They approached the Erie fort, and two of their chiefs, dressed like Frenchmen, advanced and called on those within to surrender. One of them had lately been baptized by Le Moyne; and he shouted to the Eries, that, if they did not yield in time, they were all dead men, for the Master of Life was on the side of the Iroquois. The Eries answered with yells of derision. “Who is this master of your lives?” they cried; “our hatchets and our right arms are the masters of ours.” The Iroquois rushed to the assault, but were met with a shower of poisoned arrows, which killed and wounded many of them, and drove the rest back. They waited awhile, and then attacked again with unabated mettle. This time, they carried their bark canoes over their heads like huge shields, to protect them from the storm of arrows; then planting them upright, and mounting them by the cross-bars like ladders, scaled the barricade with such impetuous fury that the Eries were thrown into a panic. Those escaped who could; but the butchery was frightful, and from that day the Eries as a nation were no more.
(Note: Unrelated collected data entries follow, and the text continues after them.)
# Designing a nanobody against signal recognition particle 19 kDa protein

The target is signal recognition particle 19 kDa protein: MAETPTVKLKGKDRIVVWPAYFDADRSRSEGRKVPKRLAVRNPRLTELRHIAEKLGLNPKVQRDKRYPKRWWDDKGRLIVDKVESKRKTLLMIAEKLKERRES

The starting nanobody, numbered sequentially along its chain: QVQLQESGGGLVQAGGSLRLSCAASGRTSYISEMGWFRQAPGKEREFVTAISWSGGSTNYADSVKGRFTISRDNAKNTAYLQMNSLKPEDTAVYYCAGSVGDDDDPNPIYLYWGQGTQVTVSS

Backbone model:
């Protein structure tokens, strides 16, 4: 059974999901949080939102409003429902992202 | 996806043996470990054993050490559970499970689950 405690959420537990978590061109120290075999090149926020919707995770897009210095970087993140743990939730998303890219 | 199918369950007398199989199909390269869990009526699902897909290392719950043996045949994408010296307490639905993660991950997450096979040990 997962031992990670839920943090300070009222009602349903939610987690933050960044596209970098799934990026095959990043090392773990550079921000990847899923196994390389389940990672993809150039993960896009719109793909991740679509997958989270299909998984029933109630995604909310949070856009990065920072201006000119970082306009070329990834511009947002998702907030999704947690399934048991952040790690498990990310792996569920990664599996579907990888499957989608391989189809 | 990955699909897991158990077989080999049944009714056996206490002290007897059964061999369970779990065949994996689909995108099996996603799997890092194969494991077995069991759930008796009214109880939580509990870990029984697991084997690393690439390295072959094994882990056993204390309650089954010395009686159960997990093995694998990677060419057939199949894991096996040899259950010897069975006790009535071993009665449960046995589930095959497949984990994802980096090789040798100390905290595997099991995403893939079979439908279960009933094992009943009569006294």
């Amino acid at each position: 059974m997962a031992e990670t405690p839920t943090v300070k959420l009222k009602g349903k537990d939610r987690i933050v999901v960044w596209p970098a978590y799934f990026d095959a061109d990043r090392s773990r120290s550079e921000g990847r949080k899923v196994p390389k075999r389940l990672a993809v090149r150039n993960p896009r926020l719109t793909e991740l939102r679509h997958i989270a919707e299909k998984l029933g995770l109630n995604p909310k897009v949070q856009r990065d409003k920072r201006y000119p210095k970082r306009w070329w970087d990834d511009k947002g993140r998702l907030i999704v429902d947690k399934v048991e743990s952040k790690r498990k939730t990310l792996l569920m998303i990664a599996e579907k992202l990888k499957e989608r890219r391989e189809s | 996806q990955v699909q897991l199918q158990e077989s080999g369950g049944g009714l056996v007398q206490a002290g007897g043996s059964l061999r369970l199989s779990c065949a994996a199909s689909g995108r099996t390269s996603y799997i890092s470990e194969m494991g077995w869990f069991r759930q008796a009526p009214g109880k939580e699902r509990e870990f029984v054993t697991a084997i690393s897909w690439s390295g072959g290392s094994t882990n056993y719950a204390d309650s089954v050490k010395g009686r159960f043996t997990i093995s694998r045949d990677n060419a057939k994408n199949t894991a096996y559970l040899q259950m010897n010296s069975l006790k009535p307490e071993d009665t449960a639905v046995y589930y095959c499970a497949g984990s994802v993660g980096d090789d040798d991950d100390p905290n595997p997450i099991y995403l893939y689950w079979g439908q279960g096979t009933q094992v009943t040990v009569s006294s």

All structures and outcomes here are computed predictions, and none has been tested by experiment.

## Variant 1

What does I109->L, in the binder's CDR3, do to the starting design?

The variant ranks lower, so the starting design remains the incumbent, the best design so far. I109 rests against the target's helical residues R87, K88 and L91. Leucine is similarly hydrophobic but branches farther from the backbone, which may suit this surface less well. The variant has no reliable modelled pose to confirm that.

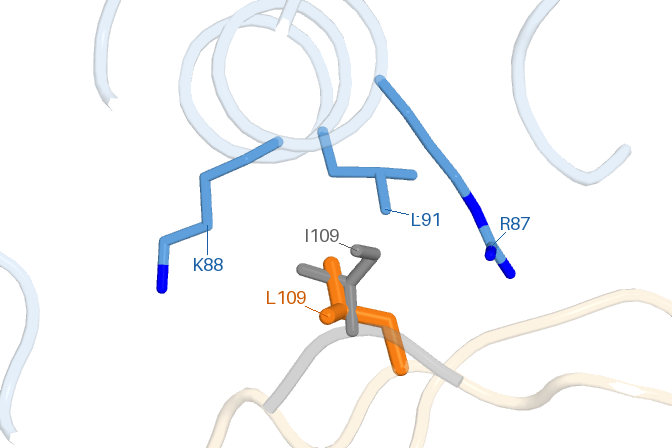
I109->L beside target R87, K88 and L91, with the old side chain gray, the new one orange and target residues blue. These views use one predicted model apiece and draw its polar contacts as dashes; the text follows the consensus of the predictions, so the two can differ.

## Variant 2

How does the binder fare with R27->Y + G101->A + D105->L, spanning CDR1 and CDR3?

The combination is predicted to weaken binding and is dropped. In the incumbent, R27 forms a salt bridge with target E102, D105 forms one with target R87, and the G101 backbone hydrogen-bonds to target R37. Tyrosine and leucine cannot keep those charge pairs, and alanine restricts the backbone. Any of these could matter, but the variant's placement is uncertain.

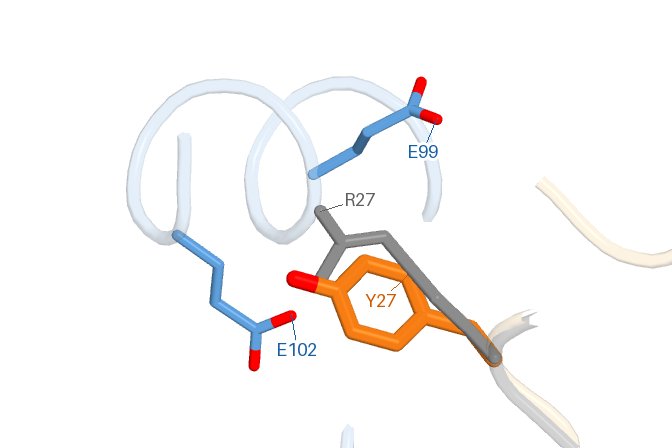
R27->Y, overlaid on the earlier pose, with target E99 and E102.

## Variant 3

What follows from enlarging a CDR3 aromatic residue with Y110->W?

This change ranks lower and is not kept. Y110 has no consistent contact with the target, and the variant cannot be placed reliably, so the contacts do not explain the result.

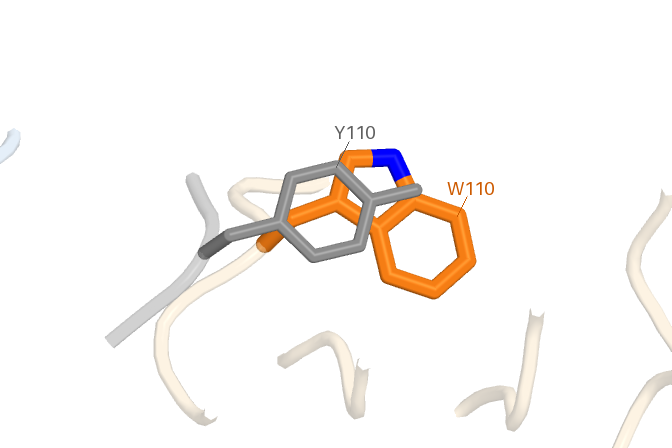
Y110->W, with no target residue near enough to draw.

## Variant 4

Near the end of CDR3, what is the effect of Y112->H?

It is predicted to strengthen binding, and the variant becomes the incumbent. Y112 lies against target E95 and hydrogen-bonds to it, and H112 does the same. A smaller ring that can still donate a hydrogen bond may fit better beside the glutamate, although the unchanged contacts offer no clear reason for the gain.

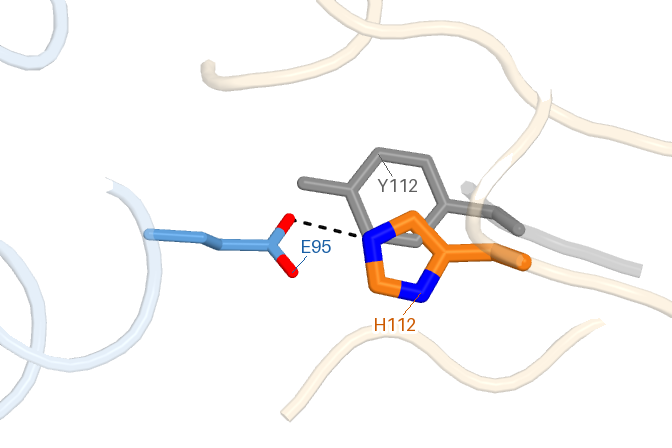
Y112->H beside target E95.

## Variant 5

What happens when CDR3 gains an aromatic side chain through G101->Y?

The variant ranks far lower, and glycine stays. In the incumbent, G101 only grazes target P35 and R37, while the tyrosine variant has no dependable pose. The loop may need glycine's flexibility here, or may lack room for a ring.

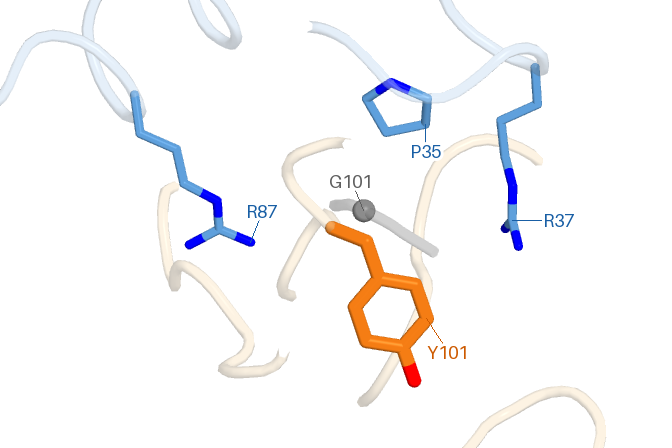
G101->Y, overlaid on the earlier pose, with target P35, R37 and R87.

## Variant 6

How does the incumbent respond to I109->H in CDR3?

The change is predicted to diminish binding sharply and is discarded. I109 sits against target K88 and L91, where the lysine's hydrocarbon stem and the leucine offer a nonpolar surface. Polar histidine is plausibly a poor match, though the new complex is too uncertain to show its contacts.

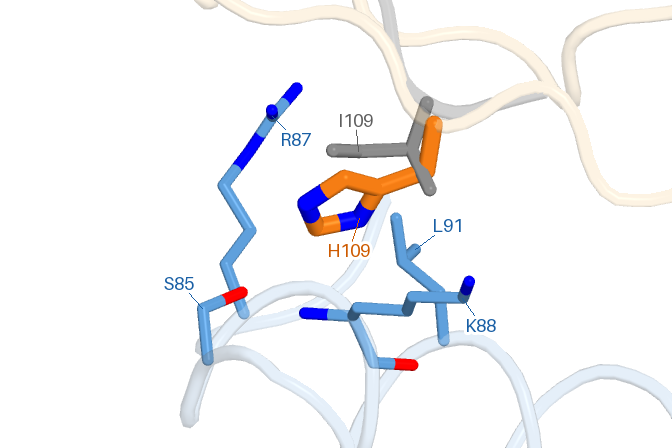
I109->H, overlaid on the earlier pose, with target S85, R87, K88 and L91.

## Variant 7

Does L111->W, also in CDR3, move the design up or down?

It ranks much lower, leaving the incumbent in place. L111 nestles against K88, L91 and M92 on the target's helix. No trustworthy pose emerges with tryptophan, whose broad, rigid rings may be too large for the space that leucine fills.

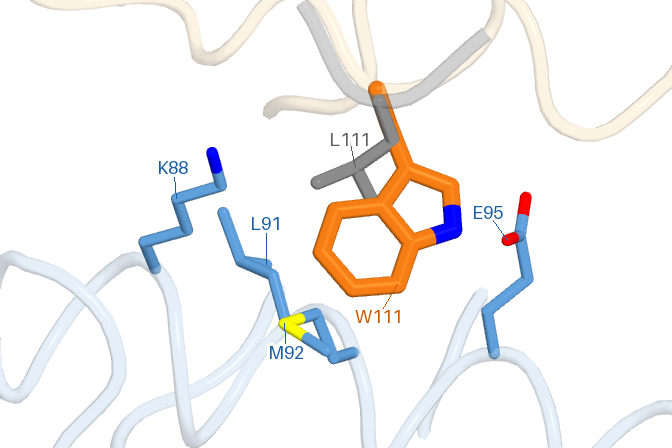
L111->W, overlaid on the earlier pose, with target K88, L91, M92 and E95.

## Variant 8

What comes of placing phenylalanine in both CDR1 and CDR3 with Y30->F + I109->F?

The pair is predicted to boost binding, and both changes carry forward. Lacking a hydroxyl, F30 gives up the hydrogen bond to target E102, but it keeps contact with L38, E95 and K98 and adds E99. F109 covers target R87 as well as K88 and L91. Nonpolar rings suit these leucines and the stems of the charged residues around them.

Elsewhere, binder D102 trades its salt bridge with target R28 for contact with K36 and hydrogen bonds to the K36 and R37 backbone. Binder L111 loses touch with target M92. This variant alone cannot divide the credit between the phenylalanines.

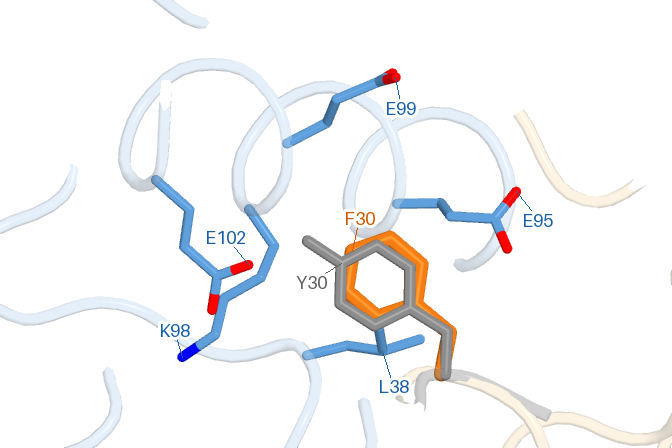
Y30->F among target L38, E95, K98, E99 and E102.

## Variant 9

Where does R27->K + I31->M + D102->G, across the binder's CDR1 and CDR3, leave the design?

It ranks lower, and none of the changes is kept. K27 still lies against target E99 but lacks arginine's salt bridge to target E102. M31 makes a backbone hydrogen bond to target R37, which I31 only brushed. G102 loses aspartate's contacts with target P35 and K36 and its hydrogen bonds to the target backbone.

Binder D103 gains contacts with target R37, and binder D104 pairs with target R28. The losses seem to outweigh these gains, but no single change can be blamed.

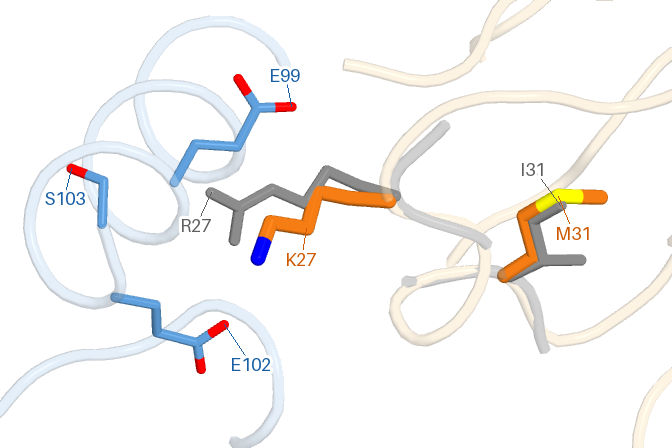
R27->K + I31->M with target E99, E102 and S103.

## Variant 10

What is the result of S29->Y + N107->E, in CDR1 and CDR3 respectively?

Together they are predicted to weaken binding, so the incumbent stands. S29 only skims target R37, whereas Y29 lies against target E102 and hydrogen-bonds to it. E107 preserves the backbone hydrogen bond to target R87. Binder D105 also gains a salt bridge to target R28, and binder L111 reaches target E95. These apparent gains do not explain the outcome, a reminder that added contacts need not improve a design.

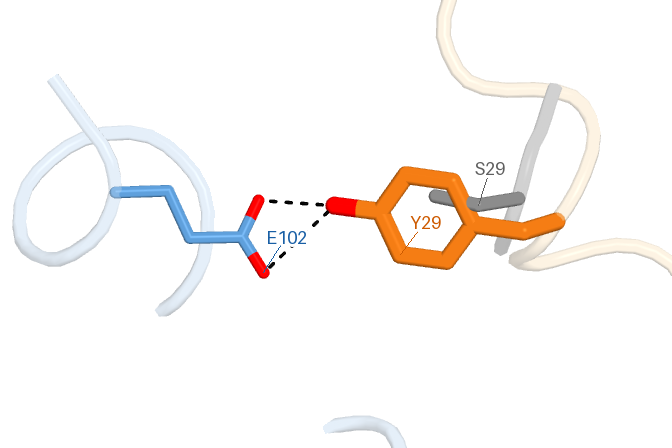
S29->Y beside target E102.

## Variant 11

The victors paid dear for their conquest. Their losses were so heavy that they were forced to remain for two months in the Erie country, to bury their dead and nurse their wounded.
[De Quen, Relation, 1656, 31. The Iroquois, it seems, afterwards made other expeditions, to finish their work. At least, they told Chaumonot and Dablon, in the autumn of this year, that they meant to do so in the following spring.
It seems, that, before attacking the great fort of the Eries, the Iroquois had made a promise to worship the new God of the French, if He would give them the victory. This promise, and the success which followed, proved of great advantage to the mission.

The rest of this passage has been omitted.